**How to complete this task**
Return nothing but the lines from the one with "H:G101 in CDR-H3" through the one with "## 3. H:G32R/L:V92K" in the data below, word for word and without pictures.

Stored items from a collection:
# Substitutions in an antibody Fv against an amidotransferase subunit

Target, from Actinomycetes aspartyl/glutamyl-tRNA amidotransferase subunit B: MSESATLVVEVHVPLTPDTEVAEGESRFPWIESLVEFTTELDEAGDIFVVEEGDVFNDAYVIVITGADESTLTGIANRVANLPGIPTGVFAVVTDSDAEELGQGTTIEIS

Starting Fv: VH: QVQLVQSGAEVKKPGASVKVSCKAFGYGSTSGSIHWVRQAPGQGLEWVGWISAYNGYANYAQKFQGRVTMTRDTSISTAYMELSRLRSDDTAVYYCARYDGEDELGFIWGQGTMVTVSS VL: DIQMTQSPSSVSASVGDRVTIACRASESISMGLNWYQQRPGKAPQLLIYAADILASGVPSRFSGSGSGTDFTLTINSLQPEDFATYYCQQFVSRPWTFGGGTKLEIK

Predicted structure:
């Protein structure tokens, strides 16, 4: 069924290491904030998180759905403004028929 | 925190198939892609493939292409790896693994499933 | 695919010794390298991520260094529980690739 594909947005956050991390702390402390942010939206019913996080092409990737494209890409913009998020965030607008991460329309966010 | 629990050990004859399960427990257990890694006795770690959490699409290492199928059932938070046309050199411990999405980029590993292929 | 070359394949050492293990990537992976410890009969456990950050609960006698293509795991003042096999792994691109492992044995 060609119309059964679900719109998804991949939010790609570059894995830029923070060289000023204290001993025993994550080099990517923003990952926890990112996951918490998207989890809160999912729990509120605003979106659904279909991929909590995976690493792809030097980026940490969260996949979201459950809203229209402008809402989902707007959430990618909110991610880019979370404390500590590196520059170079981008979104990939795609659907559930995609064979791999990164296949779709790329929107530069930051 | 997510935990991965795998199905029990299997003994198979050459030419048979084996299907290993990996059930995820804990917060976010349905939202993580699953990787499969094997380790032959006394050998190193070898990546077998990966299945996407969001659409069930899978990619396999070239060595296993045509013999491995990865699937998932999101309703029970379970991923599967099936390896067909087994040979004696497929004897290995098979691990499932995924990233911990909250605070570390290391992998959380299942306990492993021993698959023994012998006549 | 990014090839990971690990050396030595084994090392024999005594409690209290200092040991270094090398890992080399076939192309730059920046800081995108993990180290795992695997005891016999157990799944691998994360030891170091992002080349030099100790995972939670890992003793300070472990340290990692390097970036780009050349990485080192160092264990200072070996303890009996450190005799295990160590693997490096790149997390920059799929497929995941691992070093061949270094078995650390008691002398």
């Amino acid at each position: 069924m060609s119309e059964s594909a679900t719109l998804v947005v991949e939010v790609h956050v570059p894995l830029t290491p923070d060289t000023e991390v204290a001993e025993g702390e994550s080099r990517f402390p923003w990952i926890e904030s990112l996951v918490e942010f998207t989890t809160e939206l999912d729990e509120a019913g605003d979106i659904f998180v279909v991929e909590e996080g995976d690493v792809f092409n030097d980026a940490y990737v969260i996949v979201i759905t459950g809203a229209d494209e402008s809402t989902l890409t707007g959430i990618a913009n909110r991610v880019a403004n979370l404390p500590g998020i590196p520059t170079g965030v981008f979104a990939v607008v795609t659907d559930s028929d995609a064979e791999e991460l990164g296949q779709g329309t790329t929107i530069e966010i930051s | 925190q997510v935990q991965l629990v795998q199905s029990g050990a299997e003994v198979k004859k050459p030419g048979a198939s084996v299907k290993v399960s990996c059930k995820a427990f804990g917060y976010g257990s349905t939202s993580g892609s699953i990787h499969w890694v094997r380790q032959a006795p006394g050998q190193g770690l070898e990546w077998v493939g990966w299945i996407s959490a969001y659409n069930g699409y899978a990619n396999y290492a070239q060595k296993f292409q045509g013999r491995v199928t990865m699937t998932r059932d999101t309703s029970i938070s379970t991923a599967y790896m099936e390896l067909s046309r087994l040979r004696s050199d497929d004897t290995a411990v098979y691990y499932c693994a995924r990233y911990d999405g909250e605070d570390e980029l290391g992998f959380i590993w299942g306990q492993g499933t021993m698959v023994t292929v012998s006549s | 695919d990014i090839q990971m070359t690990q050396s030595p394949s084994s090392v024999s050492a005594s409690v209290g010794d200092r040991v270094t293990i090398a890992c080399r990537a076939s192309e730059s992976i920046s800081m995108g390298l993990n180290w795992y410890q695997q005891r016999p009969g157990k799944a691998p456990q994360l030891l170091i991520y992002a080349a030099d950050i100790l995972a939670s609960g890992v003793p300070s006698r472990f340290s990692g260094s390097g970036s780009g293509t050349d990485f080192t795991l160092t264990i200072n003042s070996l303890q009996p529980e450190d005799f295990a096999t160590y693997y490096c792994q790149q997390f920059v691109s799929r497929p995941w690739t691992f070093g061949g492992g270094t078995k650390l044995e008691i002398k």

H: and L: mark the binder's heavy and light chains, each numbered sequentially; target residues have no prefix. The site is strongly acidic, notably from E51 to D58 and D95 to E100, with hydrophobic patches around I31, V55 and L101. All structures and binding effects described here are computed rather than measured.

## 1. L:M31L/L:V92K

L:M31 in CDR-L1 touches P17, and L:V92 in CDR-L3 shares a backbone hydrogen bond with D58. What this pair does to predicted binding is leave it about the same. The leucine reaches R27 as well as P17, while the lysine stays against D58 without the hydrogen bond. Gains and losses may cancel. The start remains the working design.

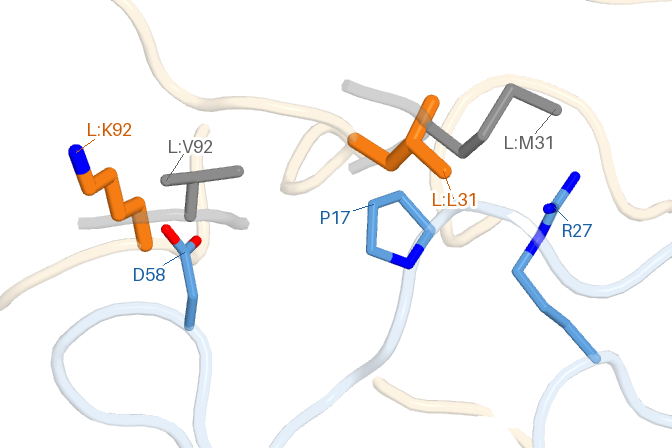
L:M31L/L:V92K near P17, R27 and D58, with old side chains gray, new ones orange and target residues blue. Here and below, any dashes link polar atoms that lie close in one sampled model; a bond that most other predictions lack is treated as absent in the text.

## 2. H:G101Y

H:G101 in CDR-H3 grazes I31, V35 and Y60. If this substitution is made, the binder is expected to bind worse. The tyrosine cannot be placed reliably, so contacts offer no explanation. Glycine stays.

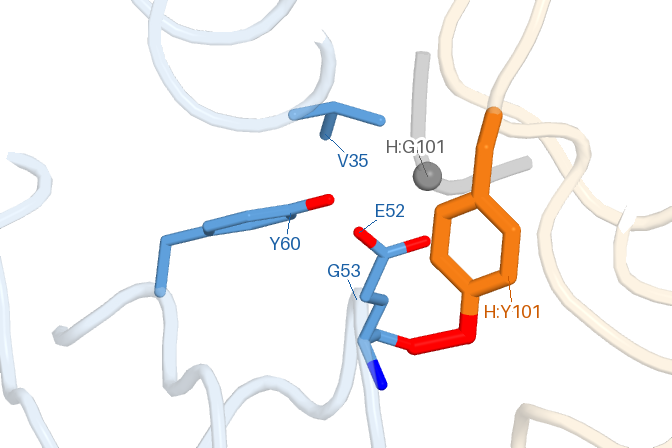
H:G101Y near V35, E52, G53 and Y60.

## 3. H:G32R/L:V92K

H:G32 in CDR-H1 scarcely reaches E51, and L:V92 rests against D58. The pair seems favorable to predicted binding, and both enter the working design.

**Exercise answer**
H:G101 in CDR-H3 grazes I31, V35 and Y60. If this substitution is made, the binder is expected to bind worse. The tyrosine cannot be placed reliably, so contacts offer no explanation. Glycine stays.

H:G101Y near V35, E52, G53 and Y60.

## 3. H:G32R/L:V92K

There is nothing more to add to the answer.